Problem statement -
Check every line of the entries below for "close", and copy the lines that have it.

Material provided -
▬▬▬▬▬▬▬▬▬▬

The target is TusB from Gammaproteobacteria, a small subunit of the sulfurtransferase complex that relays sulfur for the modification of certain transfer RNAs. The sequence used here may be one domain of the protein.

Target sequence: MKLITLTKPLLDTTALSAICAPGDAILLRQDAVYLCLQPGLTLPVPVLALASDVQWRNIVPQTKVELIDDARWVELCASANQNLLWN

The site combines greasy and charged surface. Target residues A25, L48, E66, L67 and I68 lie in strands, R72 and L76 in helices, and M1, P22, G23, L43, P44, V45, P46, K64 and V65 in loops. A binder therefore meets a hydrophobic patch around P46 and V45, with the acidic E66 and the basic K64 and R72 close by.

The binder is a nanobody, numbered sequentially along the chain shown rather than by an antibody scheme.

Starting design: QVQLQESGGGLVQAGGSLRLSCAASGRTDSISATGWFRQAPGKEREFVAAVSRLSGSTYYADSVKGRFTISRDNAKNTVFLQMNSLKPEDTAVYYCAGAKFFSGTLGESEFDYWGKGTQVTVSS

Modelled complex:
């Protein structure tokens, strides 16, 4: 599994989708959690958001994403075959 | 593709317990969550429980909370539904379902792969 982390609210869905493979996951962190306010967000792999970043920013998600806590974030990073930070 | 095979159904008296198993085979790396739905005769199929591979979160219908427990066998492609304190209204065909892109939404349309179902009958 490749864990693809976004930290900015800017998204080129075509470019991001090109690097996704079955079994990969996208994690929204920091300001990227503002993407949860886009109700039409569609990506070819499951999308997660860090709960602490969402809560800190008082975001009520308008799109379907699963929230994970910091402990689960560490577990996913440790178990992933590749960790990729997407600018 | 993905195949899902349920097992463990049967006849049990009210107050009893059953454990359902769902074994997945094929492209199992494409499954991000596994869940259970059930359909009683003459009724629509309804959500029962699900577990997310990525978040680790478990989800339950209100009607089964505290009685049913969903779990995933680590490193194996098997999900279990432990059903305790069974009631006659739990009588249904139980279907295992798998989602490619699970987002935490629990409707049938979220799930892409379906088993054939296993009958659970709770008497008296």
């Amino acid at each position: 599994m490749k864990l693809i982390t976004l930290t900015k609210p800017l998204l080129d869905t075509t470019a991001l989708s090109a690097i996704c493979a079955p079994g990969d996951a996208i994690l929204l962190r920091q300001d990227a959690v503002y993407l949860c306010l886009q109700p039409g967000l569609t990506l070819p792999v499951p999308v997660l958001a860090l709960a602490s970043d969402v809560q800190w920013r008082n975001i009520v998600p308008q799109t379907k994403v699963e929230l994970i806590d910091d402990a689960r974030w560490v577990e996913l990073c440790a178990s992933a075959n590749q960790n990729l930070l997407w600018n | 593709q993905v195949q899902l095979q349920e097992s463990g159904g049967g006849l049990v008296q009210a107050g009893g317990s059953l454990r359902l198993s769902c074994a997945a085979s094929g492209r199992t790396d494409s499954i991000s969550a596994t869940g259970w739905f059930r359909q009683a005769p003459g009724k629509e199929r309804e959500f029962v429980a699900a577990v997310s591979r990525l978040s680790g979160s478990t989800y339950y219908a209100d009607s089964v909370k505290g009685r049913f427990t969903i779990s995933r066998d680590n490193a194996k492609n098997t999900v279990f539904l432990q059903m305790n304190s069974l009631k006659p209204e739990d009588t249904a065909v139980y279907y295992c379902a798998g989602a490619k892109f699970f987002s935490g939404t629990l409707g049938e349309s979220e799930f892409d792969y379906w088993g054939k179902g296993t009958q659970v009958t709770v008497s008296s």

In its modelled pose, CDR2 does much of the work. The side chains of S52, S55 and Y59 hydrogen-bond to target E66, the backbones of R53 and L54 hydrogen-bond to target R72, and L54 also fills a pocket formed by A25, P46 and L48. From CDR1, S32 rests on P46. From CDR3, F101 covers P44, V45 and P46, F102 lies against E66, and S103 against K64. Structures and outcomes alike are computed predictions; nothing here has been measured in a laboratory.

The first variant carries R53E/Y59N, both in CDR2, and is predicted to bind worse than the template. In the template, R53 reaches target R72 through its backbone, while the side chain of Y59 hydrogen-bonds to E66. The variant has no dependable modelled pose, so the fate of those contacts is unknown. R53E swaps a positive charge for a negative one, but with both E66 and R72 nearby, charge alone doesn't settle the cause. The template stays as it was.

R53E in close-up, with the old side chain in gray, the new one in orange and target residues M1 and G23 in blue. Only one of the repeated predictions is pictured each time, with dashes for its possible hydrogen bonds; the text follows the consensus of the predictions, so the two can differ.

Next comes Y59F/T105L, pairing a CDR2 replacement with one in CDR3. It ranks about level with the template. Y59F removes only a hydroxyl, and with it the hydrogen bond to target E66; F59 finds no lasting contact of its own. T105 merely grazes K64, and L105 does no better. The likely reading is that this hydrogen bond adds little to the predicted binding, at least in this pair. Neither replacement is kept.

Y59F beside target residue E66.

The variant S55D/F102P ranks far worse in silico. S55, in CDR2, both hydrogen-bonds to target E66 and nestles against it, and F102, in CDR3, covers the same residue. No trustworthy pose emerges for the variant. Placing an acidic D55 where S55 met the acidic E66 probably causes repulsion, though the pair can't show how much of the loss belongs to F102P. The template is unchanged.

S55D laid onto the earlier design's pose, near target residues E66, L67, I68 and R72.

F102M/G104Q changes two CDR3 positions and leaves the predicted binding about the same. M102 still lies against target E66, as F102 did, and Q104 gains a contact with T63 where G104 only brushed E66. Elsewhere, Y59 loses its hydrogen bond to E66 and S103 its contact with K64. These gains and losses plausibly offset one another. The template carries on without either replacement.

▬▬▬▬▬▬▬▬▬▬

Solution to this task -
The site combines greasy and charged surface. Target residues A25, L48, E66, L67 and I68 lie in strands, R72 and L76 in helices, and M1, P22, G23, L43, P44, V45, P46, K64 and V65 in loops. A binder therefore meets a hydrophobic patch around P46 and V45, with the acidic E66 and the basic K64 and R72 close by.
R53E in close-up, with the old side chain in gray, the new one in orange and target residues M1 and G23 in blue. Only one of the repeated predictions is pictured each time, with dashes for its possible hydrogen bonds; the text follows the consensus of the predictions, so the two can differ.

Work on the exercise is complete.